Aim of the exercise:
Lines holding the word "sequence" must be located in the listing below and copied.
Start of Information supplied
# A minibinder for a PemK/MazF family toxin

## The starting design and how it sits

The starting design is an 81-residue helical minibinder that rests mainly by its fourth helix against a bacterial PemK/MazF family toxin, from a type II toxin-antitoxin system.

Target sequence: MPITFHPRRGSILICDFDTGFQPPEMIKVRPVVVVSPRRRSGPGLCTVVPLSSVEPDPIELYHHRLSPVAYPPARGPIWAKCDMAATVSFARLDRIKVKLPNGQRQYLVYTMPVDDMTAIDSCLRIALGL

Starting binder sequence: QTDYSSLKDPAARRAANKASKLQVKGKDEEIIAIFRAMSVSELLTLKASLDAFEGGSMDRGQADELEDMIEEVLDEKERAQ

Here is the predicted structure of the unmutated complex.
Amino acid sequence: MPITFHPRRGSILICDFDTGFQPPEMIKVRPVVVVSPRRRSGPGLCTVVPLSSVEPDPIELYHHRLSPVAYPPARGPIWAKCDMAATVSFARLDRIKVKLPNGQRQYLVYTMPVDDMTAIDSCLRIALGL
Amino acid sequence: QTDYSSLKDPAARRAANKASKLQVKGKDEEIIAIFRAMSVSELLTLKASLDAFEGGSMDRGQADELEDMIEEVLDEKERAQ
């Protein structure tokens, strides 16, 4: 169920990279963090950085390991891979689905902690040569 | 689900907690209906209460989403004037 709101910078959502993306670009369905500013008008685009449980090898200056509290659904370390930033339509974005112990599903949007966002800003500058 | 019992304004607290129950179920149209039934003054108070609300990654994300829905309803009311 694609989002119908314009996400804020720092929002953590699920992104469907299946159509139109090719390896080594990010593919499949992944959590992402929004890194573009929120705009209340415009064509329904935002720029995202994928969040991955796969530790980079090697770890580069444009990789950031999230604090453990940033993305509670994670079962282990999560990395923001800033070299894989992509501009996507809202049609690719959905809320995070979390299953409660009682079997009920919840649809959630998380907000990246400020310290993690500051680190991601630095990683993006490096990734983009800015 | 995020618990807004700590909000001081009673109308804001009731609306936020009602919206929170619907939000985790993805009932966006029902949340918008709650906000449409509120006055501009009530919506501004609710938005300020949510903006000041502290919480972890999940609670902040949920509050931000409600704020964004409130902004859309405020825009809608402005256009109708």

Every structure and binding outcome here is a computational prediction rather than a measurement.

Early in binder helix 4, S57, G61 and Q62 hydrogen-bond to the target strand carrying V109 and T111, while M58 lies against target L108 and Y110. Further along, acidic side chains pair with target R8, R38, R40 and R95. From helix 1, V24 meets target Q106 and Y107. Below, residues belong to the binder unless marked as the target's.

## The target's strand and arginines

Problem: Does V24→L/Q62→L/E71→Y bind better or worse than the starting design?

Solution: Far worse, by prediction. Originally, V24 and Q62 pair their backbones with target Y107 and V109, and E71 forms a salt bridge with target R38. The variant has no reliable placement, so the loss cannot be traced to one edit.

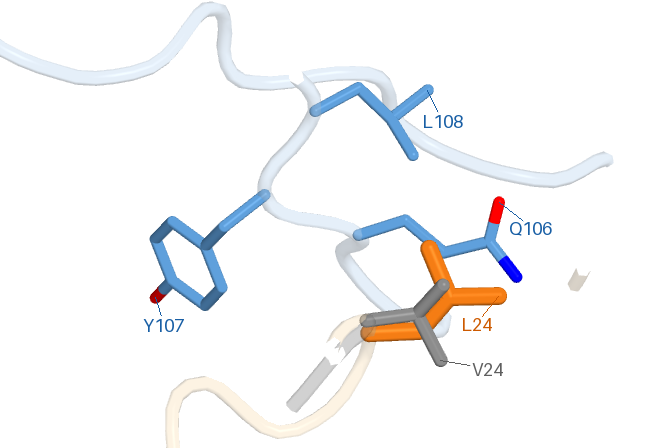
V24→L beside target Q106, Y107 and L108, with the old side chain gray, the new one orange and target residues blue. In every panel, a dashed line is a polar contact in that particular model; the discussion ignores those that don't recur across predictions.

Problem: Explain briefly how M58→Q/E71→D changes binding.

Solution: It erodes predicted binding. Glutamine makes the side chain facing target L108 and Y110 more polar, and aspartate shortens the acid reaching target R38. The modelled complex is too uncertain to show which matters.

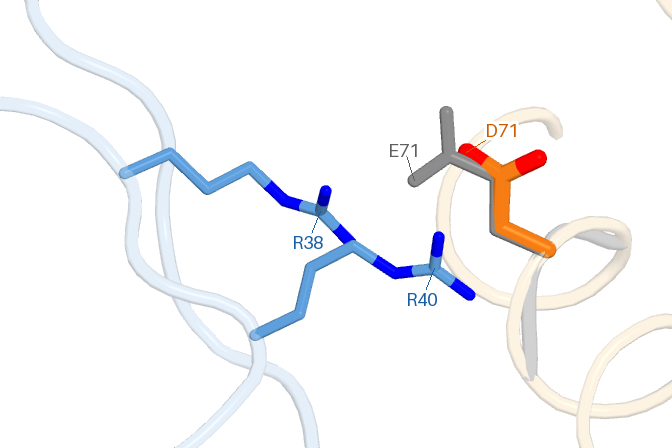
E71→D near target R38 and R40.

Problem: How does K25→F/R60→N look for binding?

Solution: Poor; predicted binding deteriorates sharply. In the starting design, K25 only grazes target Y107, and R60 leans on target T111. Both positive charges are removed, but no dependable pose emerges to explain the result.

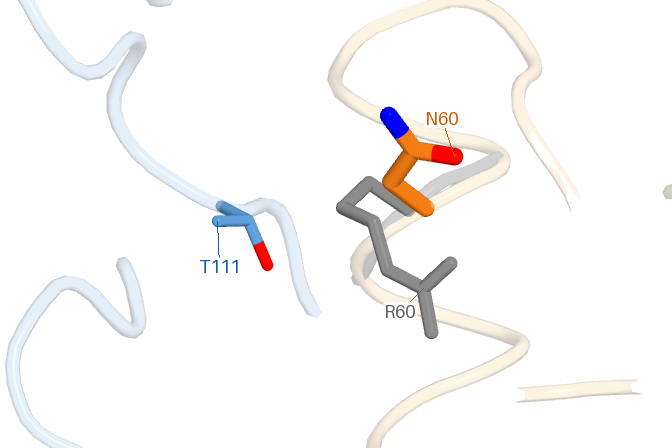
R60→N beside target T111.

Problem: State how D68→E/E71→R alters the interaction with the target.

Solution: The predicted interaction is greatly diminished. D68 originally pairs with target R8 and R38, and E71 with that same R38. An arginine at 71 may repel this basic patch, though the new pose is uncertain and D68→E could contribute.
End of Information supplied
Written answer:
Target sequence: MPITFHPRRGSILICDFDTGFQPPEMIKVRPVVVVSPRRRSGPGLCTVVPLSSVEPDPIELYHHRLSPVAYPPARGPIWAKCDMAATVSFARLDRIKVKLPNGQRQYLVYTMPVDDMTAIDSCLRIALGL
Starting binder sequence: QTDYSSLKDPAARRAANKASKLQVKGKDEEIIAIFRAMSVSELLTLKASLDAFEGGSMDRGQADELEDMIEEVLDEKERAQ
Amino acid sequence: MPITFHPRRGSILICDFDTGFQPPEMIKVRPVVVVSPRRRSGPGLCTVVPLSSVEPDPIELYHHRLSPVAYPPARGPIWAKCDMAATVSFARLDRIKVKLPNGQRQYLVYTMPVDDMTAIDSCLRIALGL
Amino acid sequence: QTDYSSLKDPAARRAANKASKLQVKGKDEEIIAIFRAMSVSELLTLKASLDAFEGGSMDRGQADELEDMIEEVLDEKERAQ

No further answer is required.